それで興味が出て東京に帰っている時に映画の「ノッテングヒルの恋人たち」を見返してみた。原題は「Notting Hill」で邦題は「ノッテングヒルの恋人たち」、1999年の製作だからずいぶん古い映画だ。要はロンドンでもおしゃれな場所ということなのだろう。映画を見ると見慣れた景色があちこちに登場する。ノッテングヒルだけではなくメイフェアのリッツ・ホテルなど他の地域も登場して面白い。それで次のロンドン滞在中に撮影場所を探してみた。物語の舞台の、ヒュー・グラントが経営している書店のモデルの店は実際は別の場所にあり、そこでたくさんの観光客が記念撮影をしていた。映画の設定の旅行の本専門店ということだからもしかすると映画の後でできた可能性もある。撮影でその書店として使われた店は、面影はあるもののまったく別の商売になっている。これは当然か、撮影に場所を貸しただけだから。それから、彼が住んでいてジュリア・ロバーツが泊まる自宅も青いドアで映画の姿のまままだあった。映画の聖地巡礼という言葉を知ったのは、ノッテングヒルめぐりの前だったか後だったか。
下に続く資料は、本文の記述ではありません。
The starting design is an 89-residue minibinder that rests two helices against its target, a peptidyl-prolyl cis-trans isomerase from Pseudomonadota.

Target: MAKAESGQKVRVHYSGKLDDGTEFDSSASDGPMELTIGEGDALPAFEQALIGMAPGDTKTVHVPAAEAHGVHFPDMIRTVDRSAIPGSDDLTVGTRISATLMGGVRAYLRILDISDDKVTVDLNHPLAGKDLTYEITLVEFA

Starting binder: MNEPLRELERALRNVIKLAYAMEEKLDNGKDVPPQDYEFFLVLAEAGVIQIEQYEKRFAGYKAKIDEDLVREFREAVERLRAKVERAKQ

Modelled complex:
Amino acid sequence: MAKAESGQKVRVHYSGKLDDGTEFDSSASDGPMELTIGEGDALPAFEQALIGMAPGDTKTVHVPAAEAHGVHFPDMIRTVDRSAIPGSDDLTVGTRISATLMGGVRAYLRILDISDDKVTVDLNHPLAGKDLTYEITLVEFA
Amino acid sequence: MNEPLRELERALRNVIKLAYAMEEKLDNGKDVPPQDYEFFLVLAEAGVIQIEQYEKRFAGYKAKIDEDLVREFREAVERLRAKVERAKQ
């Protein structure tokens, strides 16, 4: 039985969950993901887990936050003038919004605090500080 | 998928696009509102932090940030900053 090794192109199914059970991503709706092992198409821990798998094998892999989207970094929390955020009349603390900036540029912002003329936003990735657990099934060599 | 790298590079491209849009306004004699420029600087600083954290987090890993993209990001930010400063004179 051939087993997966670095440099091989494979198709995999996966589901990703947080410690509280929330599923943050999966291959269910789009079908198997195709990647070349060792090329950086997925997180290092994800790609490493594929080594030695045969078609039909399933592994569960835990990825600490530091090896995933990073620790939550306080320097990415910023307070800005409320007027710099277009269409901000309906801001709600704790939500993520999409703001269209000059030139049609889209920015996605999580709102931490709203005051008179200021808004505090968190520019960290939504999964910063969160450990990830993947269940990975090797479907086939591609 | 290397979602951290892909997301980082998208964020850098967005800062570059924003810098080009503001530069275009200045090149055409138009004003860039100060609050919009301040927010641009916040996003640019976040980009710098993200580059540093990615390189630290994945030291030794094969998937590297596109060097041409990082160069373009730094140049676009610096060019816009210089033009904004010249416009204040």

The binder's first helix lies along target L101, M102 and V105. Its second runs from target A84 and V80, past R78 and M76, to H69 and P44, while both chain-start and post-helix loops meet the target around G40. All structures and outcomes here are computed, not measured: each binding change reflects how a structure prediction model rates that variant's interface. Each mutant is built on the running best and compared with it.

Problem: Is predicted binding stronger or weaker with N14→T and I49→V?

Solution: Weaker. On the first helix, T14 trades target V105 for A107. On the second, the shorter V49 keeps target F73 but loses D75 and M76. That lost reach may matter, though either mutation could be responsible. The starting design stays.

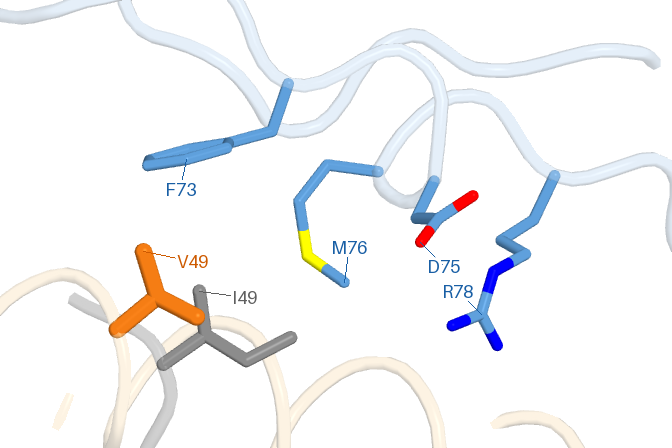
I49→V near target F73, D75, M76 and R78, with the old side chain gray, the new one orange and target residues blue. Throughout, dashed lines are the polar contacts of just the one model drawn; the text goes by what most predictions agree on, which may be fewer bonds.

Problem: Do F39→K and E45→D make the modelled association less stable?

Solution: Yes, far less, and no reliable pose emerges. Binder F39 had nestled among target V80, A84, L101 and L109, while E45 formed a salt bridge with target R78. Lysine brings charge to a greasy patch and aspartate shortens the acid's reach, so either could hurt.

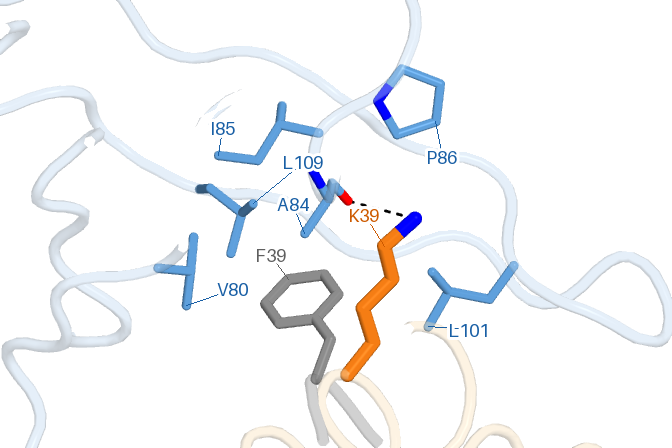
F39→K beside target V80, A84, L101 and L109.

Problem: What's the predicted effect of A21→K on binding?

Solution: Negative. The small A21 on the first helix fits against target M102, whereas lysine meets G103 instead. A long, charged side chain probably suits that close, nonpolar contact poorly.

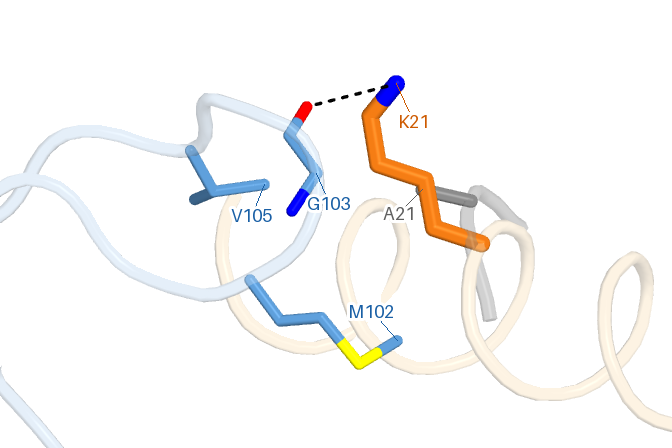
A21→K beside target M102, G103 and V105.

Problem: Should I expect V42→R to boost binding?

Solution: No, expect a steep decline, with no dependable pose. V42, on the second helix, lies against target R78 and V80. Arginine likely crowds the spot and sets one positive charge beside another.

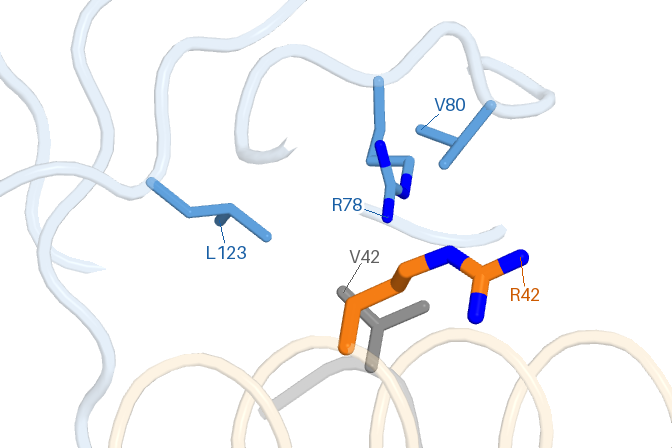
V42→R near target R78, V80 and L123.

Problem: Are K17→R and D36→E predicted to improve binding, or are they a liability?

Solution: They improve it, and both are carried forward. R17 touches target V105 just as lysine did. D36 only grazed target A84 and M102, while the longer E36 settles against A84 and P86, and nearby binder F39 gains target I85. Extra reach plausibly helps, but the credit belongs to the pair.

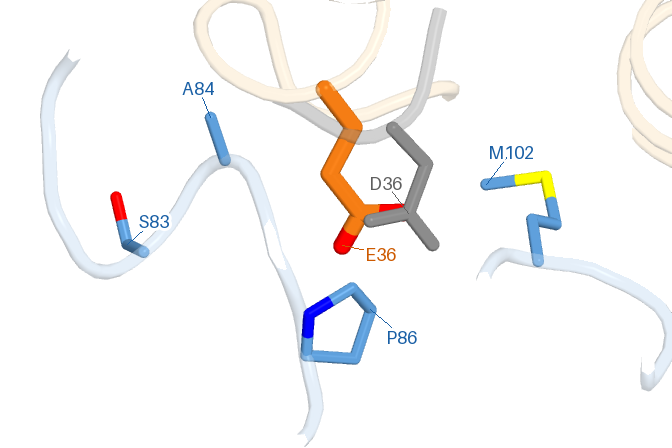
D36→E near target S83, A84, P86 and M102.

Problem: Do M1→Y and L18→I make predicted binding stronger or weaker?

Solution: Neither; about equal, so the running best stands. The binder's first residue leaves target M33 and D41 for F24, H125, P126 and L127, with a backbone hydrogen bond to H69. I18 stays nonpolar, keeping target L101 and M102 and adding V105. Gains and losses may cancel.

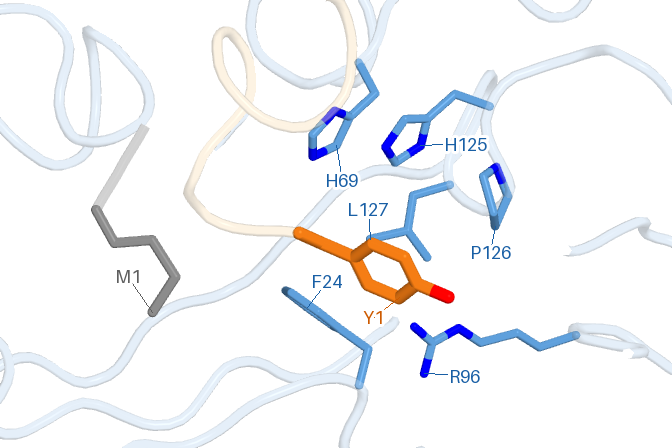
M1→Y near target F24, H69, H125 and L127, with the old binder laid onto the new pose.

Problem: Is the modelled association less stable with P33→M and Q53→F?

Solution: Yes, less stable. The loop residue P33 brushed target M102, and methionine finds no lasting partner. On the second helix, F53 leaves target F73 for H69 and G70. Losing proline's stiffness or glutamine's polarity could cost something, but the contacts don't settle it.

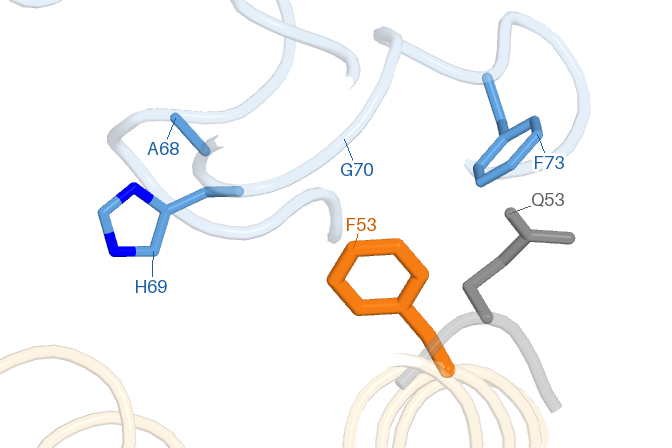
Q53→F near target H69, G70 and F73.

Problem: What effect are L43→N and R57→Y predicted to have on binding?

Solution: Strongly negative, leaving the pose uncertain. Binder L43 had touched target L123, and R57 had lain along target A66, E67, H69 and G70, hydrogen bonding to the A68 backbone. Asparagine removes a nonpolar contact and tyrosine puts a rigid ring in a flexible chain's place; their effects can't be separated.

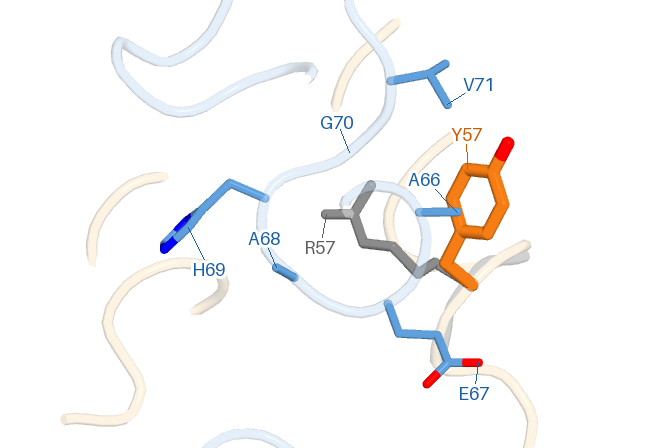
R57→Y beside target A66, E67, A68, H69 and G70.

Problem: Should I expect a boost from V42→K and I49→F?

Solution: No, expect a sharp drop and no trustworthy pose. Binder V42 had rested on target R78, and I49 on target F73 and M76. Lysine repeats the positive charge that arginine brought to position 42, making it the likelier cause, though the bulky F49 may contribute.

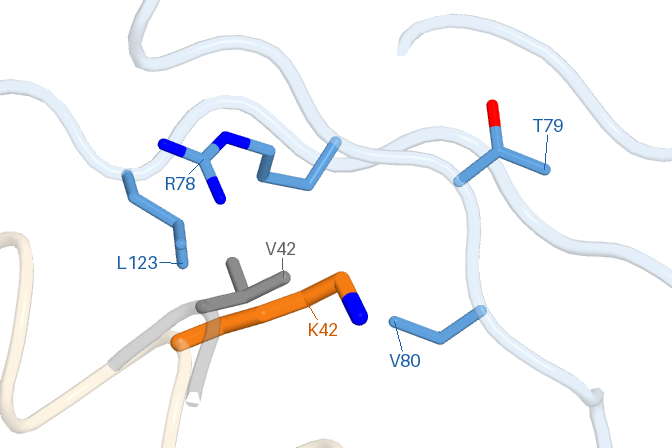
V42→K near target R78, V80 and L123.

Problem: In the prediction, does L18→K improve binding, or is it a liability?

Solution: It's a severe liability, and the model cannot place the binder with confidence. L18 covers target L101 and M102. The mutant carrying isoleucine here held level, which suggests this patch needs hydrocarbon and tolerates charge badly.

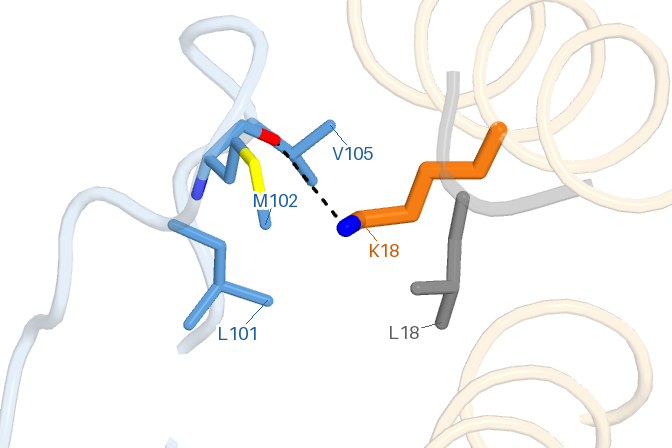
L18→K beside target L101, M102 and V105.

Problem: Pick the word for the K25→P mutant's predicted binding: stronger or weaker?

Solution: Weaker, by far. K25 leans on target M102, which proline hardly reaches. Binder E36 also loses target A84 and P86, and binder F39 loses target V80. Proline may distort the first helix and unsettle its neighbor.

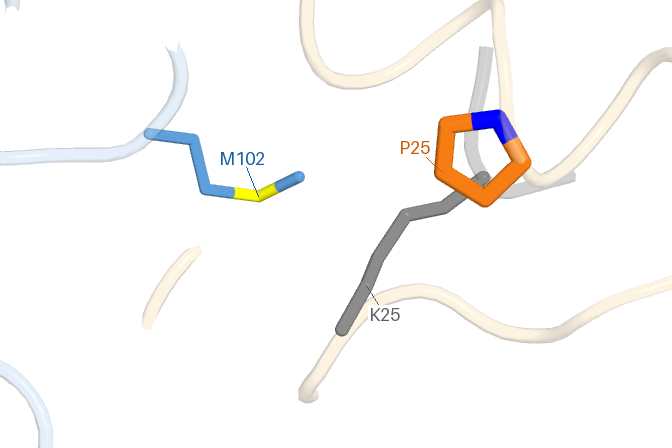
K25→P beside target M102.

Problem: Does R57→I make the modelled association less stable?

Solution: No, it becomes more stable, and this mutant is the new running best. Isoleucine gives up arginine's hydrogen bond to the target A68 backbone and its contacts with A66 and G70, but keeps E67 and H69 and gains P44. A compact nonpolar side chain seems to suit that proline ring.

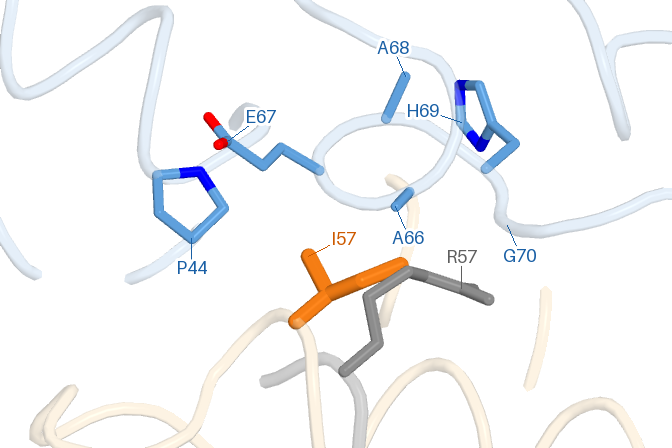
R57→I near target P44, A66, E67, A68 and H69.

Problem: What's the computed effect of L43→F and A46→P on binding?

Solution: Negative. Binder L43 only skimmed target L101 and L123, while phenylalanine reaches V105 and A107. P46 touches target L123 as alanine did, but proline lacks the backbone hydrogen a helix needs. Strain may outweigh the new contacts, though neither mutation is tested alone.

この地名のNottingが気になったことがあって調べたが分からなかった。ノッテングヒルのあたりはなだらかな丘になっているので、「結ぶ」のknotからkが落ちたのかしらとずっと思っている。

上の写真は、映画に出てくる旅行の本だけを扱う書店が撮影された店舗。下は、ヒューグラントが住んでいた自宅。玄関の上にパーティをやった屋上が見える。